The state’s Department of Agriculture confirmed the nest was destroyed Thursday morning east of Blaine in Whatcom County, just across the border crossing in B.C.
It’s the same area staff destroyed the two other nests, said Karla Salp, public engagement specialist for the department.
“The nests that we’ve eradicated this year have all been relatively close to the nest we eradicated late last year, so they could all be from that nest,” she told Global News.
“As you know, it was late in the year and there were a lot of queens in that nest, but also we suspected some may have had already left the nest.”
There has still been no confirmed sign of the hornets in B.C. this year.
The invasive insect is normally found in China, Japan, Thailand, South Korea, Vietnam and other countries in Asia. Washington state and B.C. are the only places they’ve been found on the continent.
Salp said the department is working on DNA tests to determine whether the latest nest contained hornets from the nest destroyed in 2020.
The species is of particular concern because of its penchant for attacking honey bee hives. At two inches in length, or five centimetres, a small group of them can destroy a bee hive in just a few hours.
So far, however, Salp said the resident population hasn’t caused any problems.
“We had attacks reported in 2019, but we didn’t have any in 2020 and we haven’t had any so far this year.”
According to state agriculture officials, the biggest challenge in catching the insects is the lack of effective traps.

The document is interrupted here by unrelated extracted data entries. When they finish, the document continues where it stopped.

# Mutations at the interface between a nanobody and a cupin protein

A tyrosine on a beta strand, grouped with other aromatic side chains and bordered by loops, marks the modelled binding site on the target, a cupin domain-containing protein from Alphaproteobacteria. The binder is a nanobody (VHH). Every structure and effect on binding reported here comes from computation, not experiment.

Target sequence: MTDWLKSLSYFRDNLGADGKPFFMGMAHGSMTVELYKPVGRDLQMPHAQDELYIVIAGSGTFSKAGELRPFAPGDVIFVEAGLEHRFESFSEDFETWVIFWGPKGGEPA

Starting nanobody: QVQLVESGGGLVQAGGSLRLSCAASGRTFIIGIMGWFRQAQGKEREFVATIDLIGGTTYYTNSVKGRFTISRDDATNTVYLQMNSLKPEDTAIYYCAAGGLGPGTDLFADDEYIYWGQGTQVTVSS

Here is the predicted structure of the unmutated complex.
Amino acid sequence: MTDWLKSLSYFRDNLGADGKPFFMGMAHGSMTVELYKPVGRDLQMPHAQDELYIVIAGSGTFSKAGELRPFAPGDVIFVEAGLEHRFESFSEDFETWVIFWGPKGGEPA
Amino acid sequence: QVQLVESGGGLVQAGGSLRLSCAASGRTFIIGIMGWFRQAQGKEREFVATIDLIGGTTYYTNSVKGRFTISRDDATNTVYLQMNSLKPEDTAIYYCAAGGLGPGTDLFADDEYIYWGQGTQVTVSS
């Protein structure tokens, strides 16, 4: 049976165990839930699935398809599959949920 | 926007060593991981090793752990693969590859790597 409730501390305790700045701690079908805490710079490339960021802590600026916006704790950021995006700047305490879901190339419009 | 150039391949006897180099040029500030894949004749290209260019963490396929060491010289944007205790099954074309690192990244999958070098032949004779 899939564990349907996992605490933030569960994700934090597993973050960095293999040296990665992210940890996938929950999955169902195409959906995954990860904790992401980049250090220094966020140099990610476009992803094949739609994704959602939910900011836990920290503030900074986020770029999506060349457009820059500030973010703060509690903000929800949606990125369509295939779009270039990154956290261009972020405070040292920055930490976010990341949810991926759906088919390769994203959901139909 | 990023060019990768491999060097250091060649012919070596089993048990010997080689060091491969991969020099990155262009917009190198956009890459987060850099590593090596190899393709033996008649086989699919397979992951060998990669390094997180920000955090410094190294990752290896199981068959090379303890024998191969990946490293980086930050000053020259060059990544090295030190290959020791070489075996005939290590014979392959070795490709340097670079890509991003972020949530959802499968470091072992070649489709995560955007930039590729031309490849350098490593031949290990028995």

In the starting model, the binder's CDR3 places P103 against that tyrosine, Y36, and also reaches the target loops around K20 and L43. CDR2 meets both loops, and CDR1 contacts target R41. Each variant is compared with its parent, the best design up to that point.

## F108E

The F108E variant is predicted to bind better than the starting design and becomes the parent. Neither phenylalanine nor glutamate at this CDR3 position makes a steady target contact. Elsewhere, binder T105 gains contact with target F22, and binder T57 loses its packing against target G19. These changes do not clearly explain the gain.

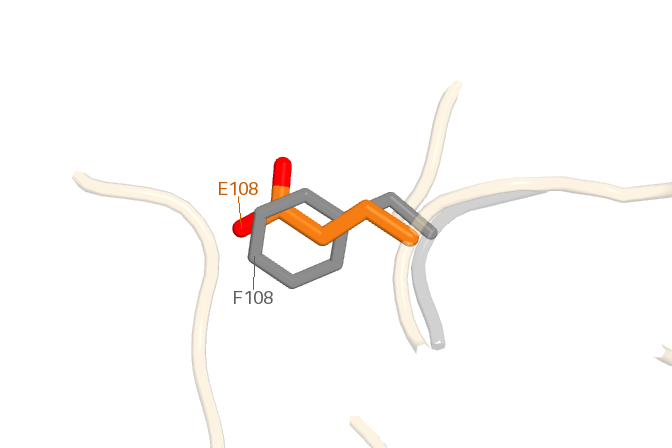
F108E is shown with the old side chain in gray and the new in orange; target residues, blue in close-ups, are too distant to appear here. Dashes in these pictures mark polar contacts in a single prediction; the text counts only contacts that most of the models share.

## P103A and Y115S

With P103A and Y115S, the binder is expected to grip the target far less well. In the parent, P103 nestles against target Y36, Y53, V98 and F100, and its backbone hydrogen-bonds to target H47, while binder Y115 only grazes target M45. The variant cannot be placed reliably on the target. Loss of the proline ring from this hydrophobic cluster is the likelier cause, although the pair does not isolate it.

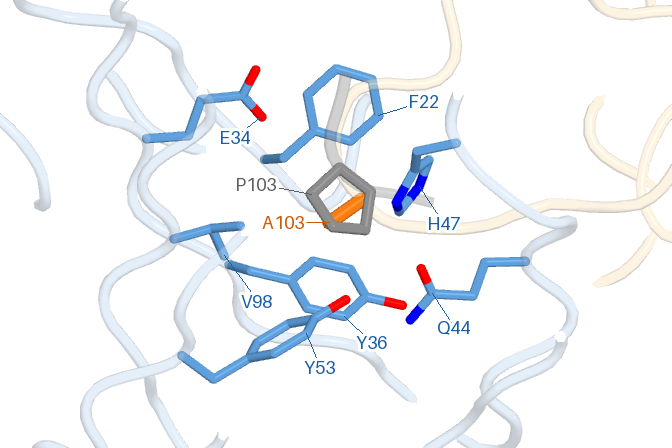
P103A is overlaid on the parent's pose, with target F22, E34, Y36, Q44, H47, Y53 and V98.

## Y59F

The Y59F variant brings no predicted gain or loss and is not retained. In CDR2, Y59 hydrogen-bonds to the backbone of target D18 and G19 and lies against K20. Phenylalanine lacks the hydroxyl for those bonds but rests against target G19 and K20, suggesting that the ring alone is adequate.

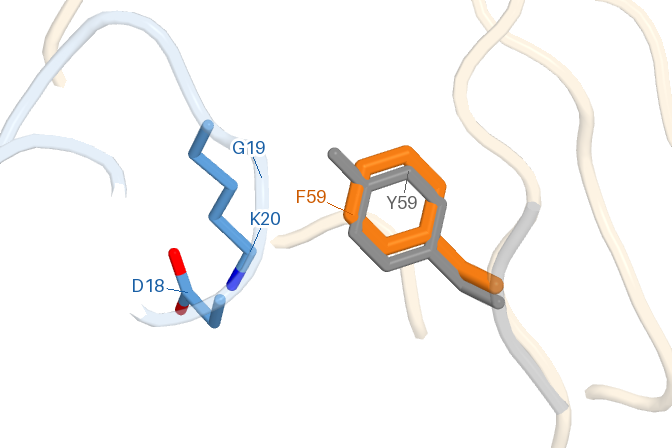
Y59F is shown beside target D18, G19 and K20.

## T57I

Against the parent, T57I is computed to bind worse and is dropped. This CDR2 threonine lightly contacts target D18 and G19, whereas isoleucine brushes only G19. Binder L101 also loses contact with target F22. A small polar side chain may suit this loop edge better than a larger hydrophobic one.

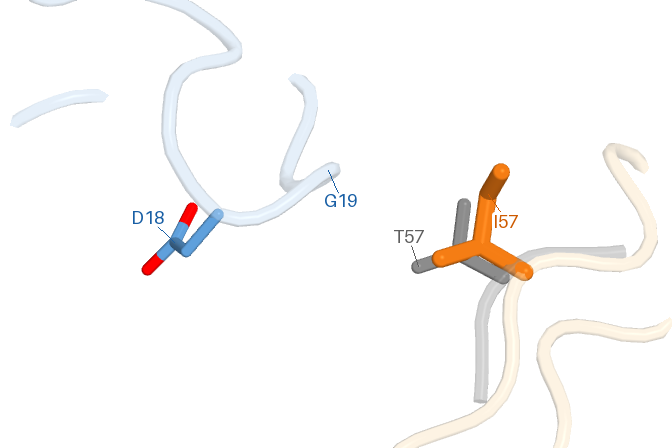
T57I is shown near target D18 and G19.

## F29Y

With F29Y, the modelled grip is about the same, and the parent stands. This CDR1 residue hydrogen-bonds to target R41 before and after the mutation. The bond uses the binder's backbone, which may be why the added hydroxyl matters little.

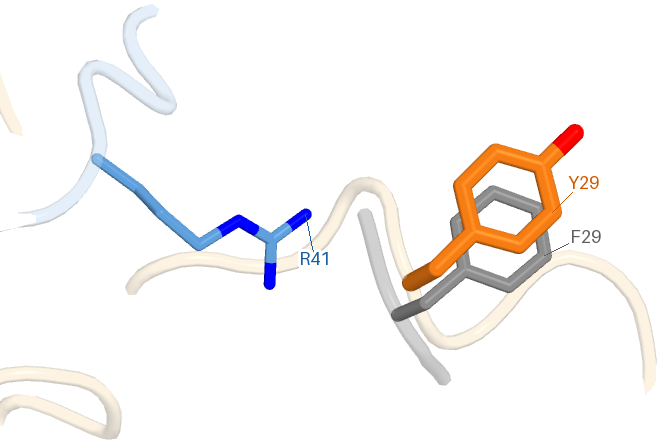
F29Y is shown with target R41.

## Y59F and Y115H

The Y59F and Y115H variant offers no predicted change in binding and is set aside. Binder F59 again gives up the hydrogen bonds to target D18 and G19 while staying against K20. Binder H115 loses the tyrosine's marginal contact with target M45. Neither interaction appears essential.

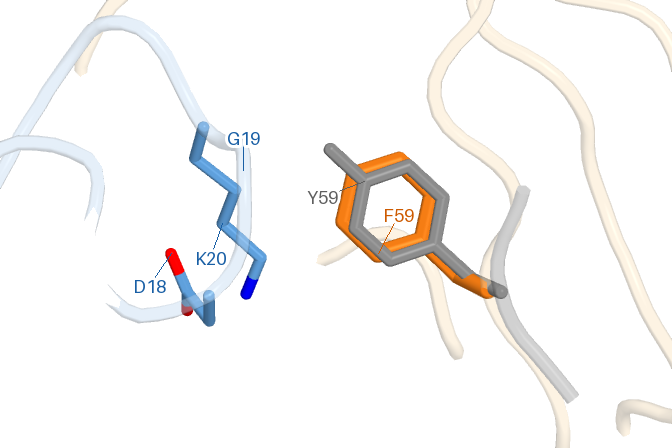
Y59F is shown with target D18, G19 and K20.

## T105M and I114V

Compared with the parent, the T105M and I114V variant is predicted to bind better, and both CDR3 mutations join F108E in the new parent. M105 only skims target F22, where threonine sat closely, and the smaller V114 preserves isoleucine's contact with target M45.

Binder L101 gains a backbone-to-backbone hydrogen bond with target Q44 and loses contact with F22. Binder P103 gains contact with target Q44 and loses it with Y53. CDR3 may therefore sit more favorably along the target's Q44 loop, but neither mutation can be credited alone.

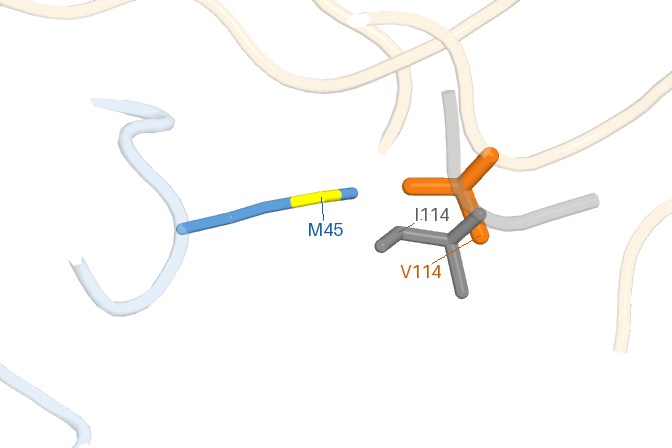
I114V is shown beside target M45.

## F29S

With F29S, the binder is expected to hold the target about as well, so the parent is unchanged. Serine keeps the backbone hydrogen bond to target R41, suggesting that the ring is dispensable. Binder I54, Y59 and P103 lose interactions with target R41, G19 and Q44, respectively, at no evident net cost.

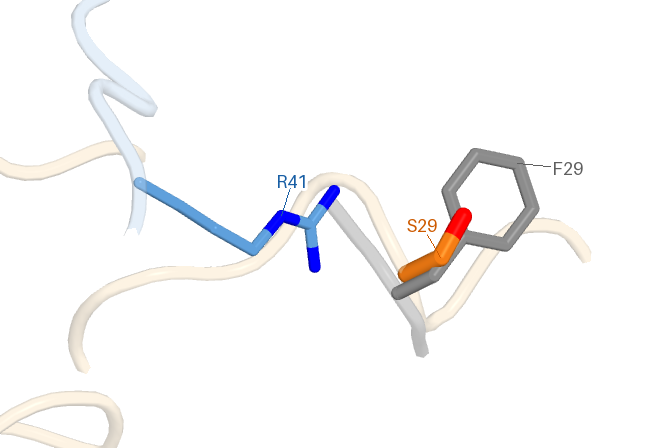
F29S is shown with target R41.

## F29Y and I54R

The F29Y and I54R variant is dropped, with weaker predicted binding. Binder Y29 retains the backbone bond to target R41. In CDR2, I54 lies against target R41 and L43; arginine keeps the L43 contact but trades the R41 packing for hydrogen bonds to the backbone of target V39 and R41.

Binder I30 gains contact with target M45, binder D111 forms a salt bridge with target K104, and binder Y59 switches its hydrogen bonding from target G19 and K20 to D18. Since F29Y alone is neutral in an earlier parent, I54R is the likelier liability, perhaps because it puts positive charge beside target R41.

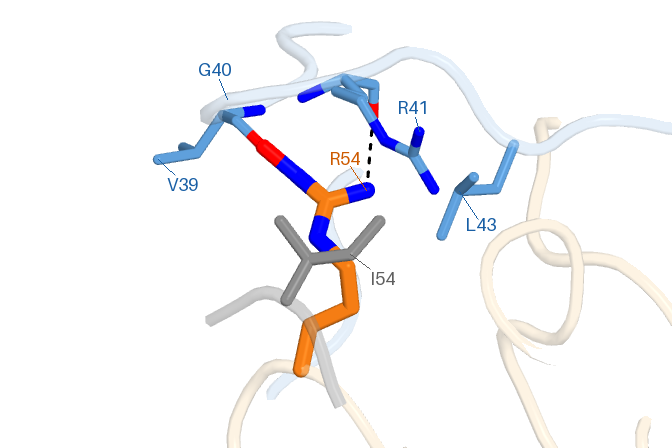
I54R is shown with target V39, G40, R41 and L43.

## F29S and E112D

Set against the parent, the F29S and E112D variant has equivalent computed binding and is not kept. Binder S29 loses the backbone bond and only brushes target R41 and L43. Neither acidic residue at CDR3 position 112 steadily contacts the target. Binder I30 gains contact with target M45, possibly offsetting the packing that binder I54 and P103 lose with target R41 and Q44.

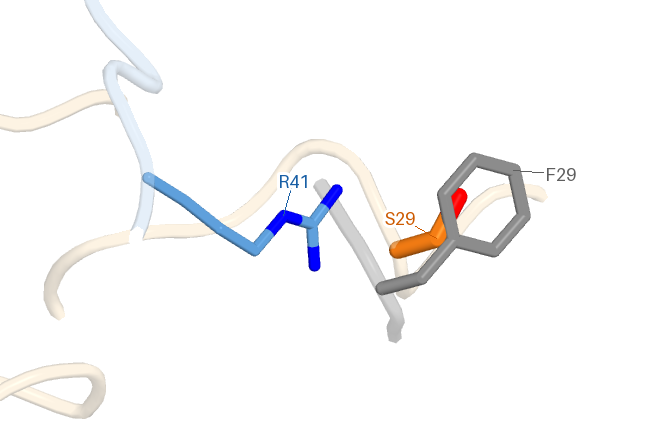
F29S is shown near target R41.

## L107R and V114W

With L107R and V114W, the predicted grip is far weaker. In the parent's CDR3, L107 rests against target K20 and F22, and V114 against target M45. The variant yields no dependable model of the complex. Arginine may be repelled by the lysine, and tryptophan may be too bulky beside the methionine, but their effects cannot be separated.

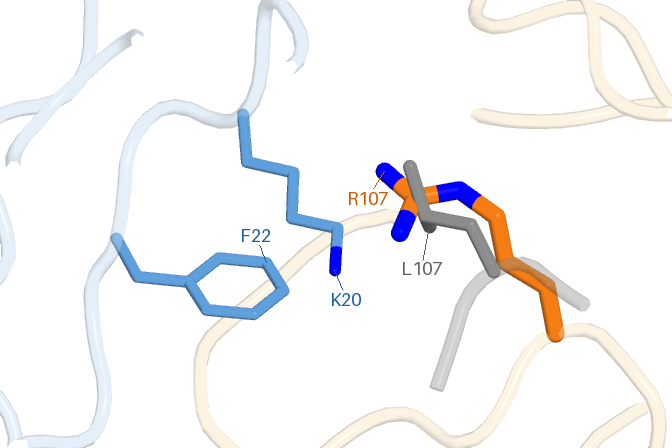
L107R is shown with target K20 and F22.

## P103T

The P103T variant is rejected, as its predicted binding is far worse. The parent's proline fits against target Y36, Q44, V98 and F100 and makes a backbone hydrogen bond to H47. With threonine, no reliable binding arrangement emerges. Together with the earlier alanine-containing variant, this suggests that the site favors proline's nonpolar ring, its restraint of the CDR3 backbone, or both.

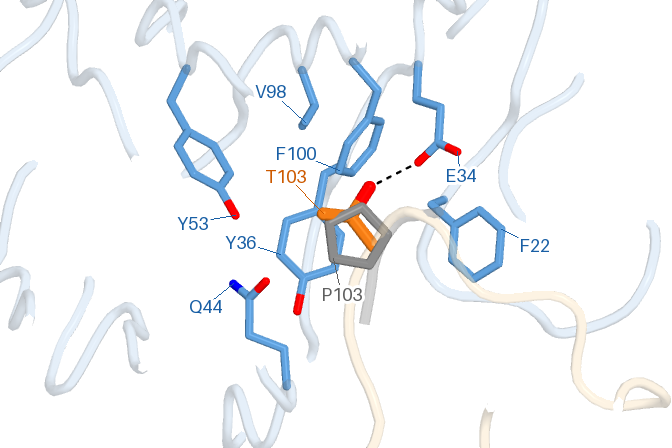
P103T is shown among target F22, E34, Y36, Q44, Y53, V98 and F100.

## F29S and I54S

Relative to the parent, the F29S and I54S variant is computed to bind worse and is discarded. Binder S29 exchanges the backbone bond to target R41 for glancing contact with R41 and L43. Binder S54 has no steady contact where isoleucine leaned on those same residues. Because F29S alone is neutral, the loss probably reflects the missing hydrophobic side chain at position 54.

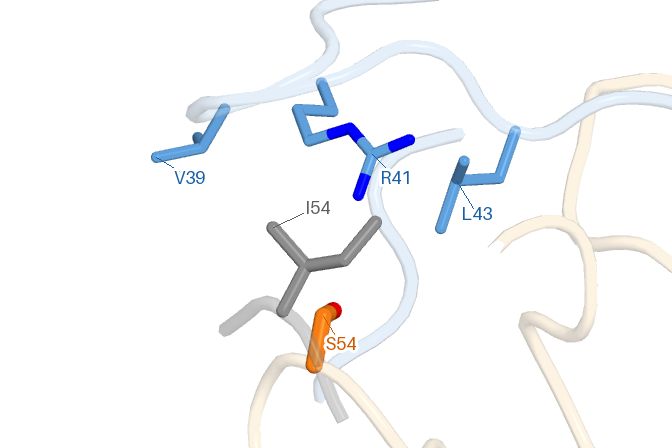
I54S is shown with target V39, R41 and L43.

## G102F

The bottle trap, filled with an orange juice and rice wine mixture, doesn’t always do the trick, Salp said, so staff rely heavily on public reporting.
The insects were first spotted in North America in 2019 near Nanaimo, B.C. That fall, the first known Asian giant hornet nest in Canada was wiped out.
Anyone who spots one of these hornets in B.C. is urged to report it to the Invasive Species Council at 1-888-933-3722 or on their website.